Guido Canali, classe ’35, è uno dei più illustri architetti italiani. Fa parte della generazione dei maestri attivi dagli Anni Sessanta e da allora la sua produzione è stata inarrestabile. Lo chiamano “archistar”, ovvero “architetto di fama internazionale”, ma lui con lo star system ha sempre avuto poco a che fare. Chi lo ha conosciuto lo descrive come un genio isolato, lontano sia dalle dinamiche del business sia da quelle della moderna comunicazione; non ha nemmeno un sito internet e gode di sconfinato prestigio ma fra una cerchia molto ristretta di estimatori. A questa lacuna dialettica si sovrappone però l’apprezzamento indiscusso per ogni sua opera e il riconoscimento del suo talento va ben oltre le scarse capacità nel sapersi vendere. Molteplici le onorificenze e i premi ricevuti in tutto il mondo durante la sua carriera.

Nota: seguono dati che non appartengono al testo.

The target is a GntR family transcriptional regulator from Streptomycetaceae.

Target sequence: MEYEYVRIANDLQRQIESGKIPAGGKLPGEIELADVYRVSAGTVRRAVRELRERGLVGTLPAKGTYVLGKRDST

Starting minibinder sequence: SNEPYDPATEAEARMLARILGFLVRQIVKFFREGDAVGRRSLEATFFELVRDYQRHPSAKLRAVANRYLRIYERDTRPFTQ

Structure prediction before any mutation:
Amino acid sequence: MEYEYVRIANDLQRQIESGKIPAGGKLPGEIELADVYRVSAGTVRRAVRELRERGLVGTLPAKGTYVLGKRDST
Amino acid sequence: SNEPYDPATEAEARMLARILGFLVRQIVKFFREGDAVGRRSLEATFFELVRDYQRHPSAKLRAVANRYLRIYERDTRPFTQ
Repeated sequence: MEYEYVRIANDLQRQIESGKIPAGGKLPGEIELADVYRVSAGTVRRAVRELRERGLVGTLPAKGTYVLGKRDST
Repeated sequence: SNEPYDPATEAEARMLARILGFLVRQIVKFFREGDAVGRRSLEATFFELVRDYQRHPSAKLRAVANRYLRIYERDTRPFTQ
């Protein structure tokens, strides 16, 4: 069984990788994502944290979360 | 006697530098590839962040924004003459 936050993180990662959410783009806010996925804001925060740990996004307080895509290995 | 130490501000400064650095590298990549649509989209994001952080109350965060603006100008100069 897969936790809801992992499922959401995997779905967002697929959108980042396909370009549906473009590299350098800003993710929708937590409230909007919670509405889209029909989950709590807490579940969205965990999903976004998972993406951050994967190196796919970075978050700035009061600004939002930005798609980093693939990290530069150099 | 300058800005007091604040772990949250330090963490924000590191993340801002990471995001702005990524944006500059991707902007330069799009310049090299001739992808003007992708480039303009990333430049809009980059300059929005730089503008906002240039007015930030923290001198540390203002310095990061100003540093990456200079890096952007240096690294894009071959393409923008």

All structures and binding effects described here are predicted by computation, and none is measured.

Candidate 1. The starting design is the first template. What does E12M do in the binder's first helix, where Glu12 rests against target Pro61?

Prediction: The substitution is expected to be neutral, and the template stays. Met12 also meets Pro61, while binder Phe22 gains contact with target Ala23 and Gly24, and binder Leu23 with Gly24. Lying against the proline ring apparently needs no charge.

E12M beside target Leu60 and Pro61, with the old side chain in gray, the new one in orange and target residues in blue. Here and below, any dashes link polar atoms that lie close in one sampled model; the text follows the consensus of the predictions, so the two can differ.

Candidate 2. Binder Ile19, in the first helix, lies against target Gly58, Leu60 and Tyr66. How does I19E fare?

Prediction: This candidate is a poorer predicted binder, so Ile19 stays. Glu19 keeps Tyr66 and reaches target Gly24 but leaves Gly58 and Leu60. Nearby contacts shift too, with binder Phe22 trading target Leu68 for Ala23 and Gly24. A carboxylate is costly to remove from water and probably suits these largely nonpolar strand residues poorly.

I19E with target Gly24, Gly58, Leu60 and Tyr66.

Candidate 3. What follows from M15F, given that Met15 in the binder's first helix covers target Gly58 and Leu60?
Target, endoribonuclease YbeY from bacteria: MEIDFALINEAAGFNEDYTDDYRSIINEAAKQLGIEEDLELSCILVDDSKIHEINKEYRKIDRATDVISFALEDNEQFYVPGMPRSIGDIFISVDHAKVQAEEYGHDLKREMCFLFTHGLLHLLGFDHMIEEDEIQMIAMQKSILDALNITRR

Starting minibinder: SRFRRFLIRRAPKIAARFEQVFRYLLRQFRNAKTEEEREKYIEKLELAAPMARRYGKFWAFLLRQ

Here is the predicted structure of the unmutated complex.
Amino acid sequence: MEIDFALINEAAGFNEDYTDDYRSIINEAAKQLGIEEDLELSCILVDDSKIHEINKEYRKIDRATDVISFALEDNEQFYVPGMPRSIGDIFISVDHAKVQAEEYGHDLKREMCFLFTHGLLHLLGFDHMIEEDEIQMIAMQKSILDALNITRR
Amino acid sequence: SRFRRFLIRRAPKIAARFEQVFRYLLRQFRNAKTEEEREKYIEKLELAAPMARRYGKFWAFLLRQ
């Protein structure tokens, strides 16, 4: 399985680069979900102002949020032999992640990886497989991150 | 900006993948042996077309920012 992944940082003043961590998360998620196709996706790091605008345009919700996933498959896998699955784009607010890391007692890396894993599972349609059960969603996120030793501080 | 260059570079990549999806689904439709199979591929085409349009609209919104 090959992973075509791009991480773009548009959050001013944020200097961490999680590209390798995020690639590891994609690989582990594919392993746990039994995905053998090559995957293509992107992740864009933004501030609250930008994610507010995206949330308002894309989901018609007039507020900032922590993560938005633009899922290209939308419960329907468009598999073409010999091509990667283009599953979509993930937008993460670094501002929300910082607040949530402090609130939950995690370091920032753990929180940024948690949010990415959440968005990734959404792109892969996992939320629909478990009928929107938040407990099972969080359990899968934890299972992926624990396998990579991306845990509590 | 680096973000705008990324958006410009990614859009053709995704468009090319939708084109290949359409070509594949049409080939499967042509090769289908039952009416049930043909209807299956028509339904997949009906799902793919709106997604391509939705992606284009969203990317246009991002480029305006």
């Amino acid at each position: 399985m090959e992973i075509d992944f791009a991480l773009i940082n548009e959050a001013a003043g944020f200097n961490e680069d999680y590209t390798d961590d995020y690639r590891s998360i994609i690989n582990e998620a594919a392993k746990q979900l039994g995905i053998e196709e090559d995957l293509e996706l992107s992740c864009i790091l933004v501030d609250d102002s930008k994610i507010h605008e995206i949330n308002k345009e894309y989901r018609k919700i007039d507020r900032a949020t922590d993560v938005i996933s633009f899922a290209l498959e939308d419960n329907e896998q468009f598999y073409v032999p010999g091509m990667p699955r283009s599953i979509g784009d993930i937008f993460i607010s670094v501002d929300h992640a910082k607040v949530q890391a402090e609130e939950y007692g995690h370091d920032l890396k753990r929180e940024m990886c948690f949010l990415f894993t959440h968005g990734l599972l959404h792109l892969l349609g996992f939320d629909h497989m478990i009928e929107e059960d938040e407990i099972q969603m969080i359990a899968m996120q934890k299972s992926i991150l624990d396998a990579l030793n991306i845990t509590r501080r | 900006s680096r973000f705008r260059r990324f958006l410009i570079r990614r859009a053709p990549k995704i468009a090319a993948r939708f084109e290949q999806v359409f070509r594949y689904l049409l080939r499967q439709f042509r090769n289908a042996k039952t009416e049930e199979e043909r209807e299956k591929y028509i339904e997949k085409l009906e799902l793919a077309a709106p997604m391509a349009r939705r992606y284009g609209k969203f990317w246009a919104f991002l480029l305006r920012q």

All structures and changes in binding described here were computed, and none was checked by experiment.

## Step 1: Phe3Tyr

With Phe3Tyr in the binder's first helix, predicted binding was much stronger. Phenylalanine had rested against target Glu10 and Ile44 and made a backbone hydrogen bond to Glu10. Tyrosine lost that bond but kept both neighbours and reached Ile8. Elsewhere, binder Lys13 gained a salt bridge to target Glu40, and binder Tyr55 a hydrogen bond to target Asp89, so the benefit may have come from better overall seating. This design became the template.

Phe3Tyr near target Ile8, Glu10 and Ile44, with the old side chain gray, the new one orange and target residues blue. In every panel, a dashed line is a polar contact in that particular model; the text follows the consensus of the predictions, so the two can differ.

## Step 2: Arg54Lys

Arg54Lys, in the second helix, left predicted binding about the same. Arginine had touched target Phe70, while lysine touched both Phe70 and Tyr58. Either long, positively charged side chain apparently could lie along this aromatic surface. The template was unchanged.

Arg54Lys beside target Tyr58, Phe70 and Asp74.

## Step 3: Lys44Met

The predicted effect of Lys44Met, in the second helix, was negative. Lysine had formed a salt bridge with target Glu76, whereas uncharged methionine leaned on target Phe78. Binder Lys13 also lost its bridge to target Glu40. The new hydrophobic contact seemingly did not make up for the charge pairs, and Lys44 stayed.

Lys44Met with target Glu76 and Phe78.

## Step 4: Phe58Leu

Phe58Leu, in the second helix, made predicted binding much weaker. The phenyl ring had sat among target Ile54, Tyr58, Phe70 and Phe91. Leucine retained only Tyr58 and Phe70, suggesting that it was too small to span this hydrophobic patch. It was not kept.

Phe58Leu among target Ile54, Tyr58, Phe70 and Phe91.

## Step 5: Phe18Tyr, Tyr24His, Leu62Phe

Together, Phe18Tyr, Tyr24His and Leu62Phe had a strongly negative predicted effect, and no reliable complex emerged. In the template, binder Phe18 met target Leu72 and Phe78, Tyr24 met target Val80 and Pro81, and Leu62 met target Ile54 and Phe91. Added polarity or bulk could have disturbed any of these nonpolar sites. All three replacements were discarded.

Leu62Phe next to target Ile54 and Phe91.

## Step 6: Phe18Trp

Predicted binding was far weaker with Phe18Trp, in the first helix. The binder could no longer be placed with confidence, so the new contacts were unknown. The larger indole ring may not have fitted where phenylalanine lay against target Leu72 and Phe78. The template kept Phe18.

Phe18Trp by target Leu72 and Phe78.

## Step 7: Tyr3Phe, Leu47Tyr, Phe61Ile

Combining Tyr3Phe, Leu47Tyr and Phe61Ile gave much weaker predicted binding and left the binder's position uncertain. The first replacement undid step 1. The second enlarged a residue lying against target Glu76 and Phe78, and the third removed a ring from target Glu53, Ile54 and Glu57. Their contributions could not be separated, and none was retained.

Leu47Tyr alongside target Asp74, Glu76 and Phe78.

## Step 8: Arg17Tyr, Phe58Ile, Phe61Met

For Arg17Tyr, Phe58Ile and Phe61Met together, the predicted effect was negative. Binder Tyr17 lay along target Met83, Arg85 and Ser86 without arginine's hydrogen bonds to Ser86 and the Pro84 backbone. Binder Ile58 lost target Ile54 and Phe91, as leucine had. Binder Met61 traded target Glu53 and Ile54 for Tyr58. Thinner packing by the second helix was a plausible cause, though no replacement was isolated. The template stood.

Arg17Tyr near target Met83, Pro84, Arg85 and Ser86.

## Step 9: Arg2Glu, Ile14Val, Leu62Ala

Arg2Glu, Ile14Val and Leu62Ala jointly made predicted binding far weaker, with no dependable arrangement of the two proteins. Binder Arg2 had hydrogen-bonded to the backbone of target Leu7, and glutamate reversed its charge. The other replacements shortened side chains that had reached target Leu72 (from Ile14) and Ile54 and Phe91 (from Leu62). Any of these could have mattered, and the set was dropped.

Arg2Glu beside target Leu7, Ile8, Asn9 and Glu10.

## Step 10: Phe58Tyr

Nel celebrare la sintesi tra spazio naturale e artificiale, Canali ricerca la perfezione attraverso la scomposizione per piani. Spezzando le superfici l’occhio guarda oltre, attraverso le fratture, e la costruzione di una gabbia sempre aperta che protegge e allo stesso tempo invita ad entrare rappresenta la soluzione che l’archistar trova per dialogare con l’ambiente.
Destrutturazione, verticalità e tanto verde sono le parole chiave della sua produzione specializzata proprio nella rivalutazione di aree degradate, fortemente urbanizzate o addirittura industriali: esempi non troppo lontani e chiarificatori della visione di Canali sono gli stabilimenti Prada a Montegranaro e Maglificio Gran Sasso a Sant’Egidio alla Vibrata. Ricca la sua produzione a Parma e Milano spesa in soluzioni di restauro e progetti architettonici di alto livello.
La sfida verso l’alto, a contrastare la gravità, l’utilizzo di materiali pesanti, come ferro e cemento, ma sottili, appena accennati, al servizio della sfera naturale e la gestione en plein air degli spazi potrebbero quindi essere, a breve, tratti distintivi dell’area Ballarin che il comune ha ufficialmente affidato in fase preliminare a Guido Canali.